= Red Dots Campaign =

The Red Dots Campaign is an effort by astronomers to search for exoplanets around nearby red dwarf stars. The project launched in 2017, following the Pale Red Dot campaign which discovered Proxima Centauri b. The Arecibo Observatory, the National Science Foundation and the Planetary Habitability Laboratory of the University of Puerto Rico are the main participating institutions. The initial targets were Proxima Centauri, Barnard's Star, and Ross 154; Barnard's Star, the second-closest star system to the Solar System, has long been the subject of intense interest.

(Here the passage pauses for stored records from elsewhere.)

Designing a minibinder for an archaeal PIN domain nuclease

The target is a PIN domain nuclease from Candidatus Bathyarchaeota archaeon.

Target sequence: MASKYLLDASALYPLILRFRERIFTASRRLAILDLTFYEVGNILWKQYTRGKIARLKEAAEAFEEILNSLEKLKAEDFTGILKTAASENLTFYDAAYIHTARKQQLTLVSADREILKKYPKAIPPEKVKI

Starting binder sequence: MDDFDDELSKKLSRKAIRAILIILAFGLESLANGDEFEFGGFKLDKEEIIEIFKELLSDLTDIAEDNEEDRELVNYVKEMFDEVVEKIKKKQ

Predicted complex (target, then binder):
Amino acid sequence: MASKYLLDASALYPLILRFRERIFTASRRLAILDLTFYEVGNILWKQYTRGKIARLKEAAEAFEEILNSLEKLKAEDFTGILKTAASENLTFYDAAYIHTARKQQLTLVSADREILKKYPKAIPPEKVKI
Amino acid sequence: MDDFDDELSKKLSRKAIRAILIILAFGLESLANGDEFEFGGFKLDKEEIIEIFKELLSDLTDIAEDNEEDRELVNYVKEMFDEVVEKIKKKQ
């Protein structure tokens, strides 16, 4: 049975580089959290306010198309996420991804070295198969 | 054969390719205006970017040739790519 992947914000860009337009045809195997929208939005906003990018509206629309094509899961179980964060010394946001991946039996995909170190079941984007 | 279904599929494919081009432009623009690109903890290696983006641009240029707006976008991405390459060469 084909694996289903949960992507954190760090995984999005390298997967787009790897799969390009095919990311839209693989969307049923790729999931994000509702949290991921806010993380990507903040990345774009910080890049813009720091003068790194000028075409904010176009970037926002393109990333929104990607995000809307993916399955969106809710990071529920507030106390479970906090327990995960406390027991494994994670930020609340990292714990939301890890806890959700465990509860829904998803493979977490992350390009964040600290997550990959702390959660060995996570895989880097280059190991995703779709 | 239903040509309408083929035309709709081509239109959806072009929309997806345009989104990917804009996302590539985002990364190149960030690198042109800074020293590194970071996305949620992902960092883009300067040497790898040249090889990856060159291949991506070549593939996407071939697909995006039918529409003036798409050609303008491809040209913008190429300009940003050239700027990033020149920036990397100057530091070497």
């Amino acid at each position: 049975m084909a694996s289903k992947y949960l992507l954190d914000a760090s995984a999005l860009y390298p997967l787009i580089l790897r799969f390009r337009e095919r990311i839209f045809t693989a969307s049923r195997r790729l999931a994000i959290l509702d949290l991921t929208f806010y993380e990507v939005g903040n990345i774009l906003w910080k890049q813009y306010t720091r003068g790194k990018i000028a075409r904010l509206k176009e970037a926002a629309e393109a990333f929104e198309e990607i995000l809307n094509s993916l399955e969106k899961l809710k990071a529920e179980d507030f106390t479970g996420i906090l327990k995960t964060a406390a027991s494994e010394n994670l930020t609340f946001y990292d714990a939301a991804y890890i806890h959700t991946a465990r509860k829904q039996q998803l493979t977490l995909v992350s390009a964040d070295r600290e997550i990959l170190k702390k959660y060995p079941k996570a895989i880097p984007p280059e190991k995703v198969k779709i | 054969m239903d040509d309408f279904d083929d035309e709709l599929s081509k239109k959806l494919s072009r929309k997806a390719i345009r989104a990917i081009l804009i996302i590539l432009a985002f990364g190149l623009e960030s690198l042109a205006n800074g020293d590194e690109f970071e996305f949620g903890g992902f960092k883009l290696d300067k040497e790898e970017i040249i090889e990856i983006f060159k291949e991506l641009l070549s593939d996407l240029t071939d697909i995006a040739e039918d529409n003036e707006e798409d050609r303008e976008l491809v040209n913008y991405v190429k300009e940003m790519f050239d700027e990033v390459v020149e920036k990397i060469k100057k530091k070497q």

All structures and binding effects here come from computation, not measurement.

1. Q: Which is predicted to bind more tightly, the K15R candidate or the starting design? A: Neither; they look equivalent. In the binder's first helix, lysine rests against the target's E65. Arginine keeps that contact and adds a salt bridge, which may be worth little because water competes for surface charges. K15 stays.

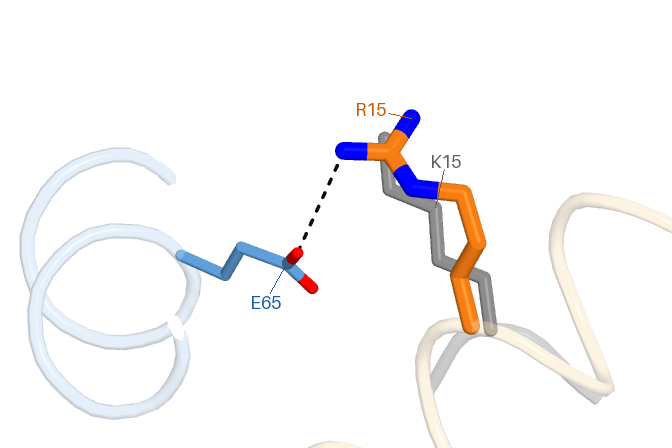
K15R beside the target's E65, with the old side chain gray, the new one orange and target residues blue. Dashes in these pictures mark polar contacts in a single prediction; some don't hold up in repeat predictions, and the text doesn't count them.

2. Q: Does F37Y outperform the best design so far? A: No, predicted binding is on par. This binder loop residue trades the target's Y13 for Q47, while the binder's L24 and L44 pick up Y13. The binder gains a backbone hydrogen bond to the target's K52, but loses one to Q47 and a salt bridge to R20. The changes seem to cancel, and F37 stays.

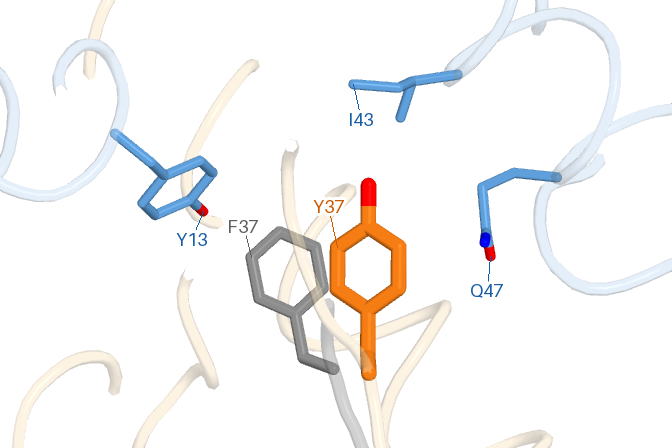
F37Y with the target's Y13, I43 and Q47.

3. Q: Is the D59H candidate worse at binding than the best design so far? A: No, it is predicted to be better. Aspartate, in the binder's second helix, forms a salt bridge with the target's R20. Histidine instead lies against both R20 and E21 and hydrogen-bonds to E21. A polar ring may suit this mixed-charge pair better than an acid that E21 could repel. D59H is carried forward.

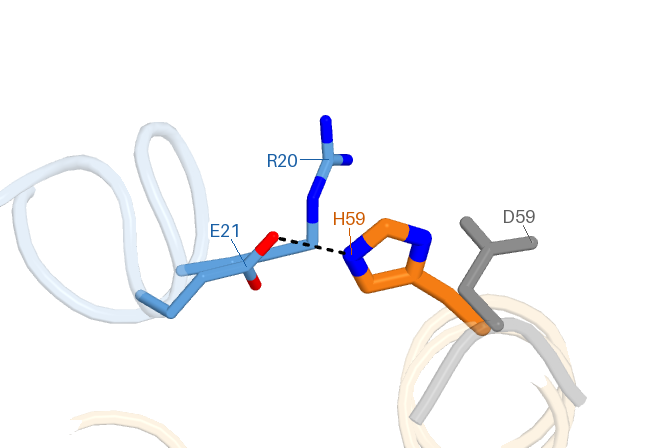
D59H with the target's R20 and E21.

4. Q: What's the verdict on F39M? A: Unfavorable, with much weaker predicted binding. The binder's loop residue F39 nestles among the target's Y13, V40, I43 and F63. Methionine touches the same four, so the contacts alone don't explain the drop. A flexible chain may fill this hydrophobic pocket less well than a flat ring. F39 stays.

Barnard's Star is among the most studied red dwarfs because of its proximity and favorable location for observation near the celestial equator. It has the highest proper motion of any known star relative to the Sun. The possibility of planets was first proposed by Peter van de Kamp, rejected after peer review, and then revived since the advent of new planet-hunting techniques. Doppler monitoring has been the most recent tactic deployed with the nearby star. The Red Dots campaign detected a candidate super-Earth around this star in 2018, but this was rejected by subsequent studies. Instead, a system of four small planets has since been confirmed.

Other results of the Red Dots campaign include the discovery of multi-planetary systems around GJ 1061 and Gliese 887, both including planets in the habitable zone. Red Dots observations were used to place limits on additional (undetected) planets around Gliese 832, Gliese 674, and Ross 128, each previously known to host a single planet.